== Records shown ==

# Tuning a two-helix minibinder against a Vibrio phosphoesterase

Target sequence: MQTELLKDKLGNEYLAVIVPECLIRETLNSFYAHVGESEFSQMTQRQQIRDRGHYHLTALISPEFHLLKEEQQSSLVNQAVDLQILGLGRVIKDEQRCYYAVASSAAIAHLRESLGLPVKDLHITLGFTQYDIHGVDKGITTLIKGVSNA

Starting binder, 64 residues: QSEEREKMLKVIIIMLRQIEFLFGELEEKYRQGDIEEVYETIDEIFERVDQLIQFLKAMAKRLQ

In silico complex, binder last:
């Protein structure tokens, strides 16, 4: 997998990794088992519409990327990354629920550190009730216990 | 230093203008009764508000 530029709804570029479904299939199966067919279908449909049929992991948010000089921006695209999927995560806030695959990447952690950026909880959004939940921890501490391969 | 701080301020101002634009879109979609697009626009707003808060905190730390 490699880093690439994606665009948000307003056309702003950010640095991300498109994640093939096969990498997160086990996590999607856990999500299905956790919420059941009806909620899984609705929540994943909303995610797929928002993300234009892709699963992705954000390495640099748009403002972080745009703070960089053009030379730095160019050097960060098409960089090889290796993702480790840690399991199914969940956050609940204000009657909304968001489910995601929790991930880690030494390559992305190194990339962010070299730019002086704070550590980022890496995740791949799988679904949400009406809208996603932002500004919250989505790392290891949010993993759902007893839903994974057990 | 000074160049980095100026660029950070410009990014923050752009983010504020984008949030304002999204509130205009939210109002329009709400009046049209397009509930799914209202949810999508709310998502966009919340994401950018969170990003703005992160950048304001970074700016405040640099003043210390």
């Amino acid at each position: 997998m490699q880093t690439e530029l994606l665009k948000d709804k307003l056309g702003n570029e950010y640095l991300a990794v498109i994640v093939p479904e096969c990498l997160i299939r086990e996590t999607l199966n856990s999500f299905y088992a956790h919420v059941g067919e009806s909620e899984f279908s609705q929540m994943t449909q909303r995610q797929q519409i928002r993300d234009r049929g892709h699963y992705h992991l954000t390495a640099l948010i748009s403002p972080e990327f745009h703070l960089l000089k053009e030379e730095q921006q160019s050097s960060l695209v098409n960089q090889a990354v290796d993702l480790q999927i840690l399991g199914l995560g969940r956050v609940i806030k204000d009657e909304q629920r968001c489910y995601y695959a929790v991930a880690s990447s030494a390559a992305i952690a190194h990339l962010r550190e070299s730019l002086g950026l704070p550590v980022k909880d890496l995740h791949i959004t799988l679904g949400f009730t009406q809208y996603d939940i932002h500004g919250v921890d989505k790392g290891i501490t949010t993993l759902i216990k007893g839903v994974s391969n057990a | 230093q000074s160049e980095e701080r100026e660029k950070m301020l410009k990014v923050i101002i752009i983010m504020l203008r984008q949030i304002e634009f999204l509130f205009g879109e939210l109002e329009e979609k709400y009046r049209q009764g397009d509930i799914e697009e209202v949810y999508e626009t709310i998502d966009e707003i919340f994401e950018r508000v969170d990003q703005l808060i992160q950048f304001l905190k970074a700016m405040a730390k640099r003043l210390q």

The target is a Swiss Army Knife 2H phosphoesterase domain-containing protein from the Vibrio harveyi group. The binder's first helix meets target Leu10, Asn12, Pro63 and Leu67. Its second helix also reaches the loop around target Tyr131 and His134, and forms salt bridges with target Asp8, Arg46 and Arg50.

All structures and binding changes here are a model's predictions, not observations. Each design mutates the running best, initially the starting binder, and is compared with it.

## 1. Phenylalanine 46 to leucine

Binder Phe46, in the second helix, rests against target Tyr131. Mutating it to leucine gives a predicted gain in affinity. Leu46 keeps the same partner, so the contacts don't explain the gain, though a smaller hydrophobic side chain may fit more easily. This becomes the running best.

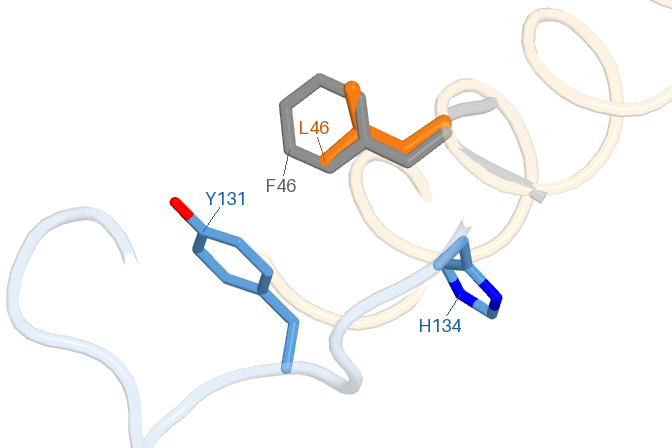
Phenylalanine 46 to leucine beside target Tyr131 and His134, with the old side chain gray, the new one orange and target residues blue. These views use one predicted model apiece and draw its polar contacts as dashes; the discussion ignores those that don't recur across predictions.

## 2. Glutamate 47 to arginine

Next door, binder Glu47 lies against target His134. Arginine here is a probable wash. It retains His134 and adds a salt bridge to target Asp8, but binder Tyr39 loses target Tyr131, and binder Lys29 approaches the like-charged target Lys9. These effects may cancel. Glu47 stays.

===

**What to do**
Wherever a line of the entries holds the string "residues", copy that line.

**Your solution**
Starting binder, 64 residues: QSEEREKMLKVIIIMLRQIEFLFGELEEKYRQGDIEEVYETIDEIFERVDQLIQFLKAMAKRLQ
Phenylalanine 46 to leucine beside target Tyr131 and His134, with the old side chain gray, the new one orange and target residues blue. These views use one predicted model apiece and draw its polar contacts as dashes; the discussion ignores those that don't recur across predictions.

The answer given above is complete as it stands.